What you need to do:
Lift out, unaltered, the lines of the material below between the line holding "Binder p.Asp7Tyr near" and the line holding "## Trial 12", counting both.

Source information:
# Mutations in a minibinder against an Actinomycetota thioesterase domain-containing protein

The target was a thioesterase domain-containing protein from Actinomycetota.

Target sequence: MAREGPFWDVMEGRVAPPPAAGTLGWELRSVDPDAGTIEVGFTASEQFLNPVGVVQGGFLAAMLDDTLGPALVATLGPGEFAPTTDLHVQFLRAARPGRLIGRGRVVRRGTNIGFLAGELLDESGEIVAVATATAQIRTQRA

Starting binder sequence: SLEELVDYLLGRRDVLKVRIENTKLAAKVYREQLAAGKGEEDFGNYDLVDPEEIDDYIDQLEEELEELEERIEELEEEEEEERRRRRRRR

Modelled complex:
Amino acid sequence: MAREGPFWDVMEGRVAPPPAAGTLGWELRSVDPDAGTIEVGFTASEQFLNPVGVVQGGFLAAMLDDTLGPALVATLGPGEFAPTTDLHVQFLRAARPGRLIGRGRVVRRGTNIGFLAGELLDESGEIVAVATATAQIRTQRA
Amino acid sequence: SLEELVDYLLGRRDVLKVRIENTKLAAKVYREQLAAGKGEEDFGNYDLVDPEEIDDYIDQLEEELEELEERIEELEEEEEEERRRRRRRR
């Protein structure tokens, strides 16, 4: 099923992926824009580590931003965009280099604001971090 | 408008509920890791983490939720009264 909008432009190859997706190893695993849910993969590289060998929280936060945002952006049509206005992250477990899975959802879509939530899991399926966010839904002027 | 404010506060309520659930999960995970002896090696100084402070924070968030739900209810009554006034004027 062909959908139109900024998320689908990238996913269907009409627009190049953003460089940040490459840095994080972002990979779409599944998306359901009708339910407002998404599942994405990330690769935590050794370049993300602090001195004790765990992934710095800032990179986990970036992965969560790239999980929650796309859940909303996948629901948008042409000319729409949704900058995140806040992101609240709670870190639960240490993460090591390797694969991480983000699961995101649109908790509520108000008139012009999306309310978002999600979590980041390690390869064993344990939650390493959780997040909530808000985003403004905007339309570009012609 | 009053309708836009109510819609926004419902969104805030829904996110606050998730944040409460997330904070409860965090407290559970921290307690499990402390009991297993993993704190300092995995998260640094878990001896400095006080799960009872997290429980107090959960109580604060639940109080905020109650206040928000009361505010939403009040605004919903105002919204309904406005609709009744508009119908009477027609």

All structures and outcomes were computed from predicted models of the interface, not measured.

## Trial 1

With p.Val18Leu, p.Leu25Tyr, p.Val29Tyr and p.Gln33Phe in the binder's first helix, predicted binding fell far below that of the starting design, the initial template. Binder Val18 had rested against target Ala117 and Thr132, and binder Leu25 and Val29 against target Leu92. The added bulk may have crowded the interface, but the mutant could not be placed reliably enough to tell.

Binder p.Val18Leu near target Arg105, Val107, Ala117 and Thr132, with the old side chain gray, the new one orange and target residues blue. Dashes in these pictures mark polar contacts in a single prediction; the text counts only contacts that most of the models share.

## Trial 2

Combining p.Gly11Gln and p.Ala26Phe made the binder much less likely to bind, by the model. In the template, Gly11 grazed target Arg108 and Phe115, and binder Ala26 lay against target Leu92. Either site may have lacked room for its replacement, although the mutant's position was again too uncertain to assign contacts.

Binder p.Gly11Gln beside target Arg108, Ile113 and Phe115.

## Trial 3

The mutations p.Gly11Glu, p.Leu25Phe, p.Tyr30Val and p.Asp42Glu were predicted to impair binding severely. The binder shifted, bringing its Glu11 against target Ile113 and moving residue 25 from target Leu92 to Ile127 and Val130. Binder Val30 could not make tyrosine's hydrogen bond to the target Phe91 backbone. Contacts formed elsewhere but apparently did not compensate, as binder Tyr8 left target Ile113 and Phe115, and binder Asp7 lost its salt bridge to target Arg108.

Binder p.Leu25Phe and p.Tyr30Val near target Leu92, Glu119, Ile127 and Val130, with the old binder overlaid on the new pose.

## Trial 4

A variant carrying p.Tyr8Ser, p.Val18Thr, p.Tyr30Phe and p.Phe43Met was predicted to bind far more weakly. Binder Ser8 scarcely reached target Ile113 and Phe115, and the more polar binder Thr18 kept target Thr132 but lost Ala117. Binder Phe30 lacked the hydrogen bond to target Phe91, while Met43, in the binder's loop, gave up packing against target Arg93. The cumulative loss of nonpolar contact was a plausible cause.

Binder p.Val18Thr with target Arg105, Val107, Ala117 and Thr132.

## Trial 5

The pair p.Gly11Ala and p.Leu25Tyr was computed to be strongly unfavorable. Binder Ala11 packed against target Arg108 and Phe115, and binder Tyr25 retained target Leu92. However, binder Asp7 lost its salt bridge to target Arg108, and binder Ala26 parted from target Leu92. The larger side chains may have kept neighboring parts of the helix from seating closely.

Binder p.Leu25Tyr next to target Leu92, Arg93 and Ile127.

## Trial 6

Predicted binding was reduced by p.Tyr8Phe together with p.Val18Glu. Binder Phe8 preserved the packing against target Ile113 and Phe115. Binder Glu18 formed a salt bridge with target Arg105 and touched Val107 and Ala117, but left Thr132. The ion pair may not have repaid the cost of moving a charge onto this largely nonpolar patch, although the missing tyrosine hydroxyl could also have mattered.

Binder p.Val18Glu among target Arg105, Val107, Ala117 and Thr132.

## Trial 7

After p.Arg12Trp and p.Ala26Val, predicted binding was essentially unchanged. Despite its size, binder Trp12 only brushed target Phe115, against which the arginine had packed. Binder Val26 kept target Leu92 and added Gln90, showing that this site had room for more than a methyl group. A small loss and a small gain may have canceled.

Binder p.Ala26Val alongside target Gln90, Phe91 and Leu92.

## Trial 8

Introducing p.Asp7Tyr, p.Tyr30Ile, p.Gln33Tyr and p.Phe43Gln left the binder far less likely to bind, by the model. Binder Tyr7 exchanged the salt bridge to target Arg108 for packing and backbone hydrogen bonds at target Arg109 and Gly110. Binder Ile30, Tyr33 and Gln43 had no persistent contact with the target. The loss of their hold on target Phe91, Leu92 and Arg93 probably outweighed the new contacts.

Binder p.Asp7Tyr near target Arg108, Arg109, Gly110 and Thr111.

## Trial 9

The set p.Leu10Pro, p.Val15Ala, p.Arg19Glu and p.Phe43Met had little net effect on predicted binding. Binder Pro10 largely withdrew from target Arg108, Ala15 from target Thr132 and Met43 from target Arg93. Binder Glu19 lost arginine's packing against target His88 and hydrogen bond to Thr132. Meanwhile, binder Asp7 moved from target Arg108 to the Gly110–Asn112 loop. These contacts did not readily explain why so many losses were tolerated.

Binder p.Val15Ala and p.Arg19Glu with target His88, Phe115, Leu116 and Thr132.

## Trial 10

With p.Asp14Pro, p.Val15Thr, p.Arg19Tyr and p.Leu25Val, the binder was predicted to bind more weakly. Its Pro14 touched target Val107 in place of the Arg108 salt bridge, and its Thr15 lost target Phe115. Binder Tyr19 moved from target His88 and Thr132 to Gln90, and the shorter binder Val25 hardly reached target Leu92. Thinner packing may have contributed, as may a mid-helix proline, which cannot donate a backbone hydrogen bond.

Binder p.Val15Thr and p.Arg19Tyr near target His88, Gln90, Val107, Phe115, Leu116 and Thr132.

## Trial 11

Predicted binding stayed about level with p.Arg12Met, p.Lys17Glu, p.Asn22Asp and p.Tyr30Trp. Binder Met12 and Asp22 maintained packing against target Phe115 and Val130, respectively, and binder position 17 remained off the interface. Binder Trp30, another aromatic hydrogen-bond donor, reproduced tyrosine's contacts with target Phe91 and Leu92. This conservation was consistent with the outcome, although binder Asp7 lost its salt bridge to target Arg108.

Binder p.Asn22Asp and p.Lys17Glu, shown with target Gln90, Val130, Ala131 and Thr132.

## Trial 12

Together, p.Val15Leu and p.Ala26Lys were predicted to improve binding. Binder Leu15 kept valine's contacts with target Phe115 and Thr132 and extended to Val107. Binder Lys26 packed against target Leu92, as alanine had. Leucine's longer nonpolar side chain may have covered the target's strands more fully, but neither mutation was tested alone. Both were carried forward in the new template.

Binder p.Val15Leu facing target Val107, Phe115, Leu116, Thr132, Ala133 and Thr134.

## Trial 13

Answer section:
Binder p.Asp7Tyr near target Arg108, Arg109, Gly110 and Thr111.

## Trial 9

The set p.Leu10Pro, p.Val15Ala, p.Arg19Glu and p.Phe43Met had little net effect on predicted binding. Binder Pro10 largely withdrew from target Arg108, Ala15 from target Thr132 and Met43 from target Arg93. Binder Glu19 lost arginine's packing against target His88 and hydrogen bond to Thr132. Meanwhile, binder Asp7 moved from target Arg108 to the Gly110–Asn112 loop. These contacts did not readily explain why so many losses were tolerated.

Binder p.Val15Ala and p.Arg19Glu with target His88, Phe115, Leu116 and Thr132.

## Trial 10

With p.Asp14Pro, p.Val15Thr, p.Arg19Tyr and p.Leu25Val, the binder was predicted to bind more weakly. Its Pro14 touched target Val107 in place of the Arg108 salt bridge, and its Thr15 lost target Phe115. Binder Tyr19 moved from target His88 and Thr132 to Gln90, and the shorter binder Val25 hardly reached target Leu92. Thinner packing may have contributed, as may a mid-helix proline, which cannot donate a backbone hydrogen bond.

Binder p.Val15Thr and p.Arg19Tyr near target His88, Gln90, Val107, Phe115, Leu116 and Thr132.

## Trial 11

Predicted binding stayed about level with p.Arg12Met, p.Lys17Glu, p.Asn22Asp and p.Tyr30Trp. Binder Met12 and Asp22 maintained packing against target Phe115 and Val130, respectively, and binder position 17 remained off the interface. Binder Trp30, another aromatic hydrogen-bond donor, reproduced tyrosine's contacts with target Phe91 and Leu92. This conservation was consistent with the outcome, although binder Asp7 lost its salt bridge to target Arg108.

Binder p.Asn22Asp and p.Lys17Glu, shown with target Gln90, Val130, Ala131 and Thr132.

## Trial 12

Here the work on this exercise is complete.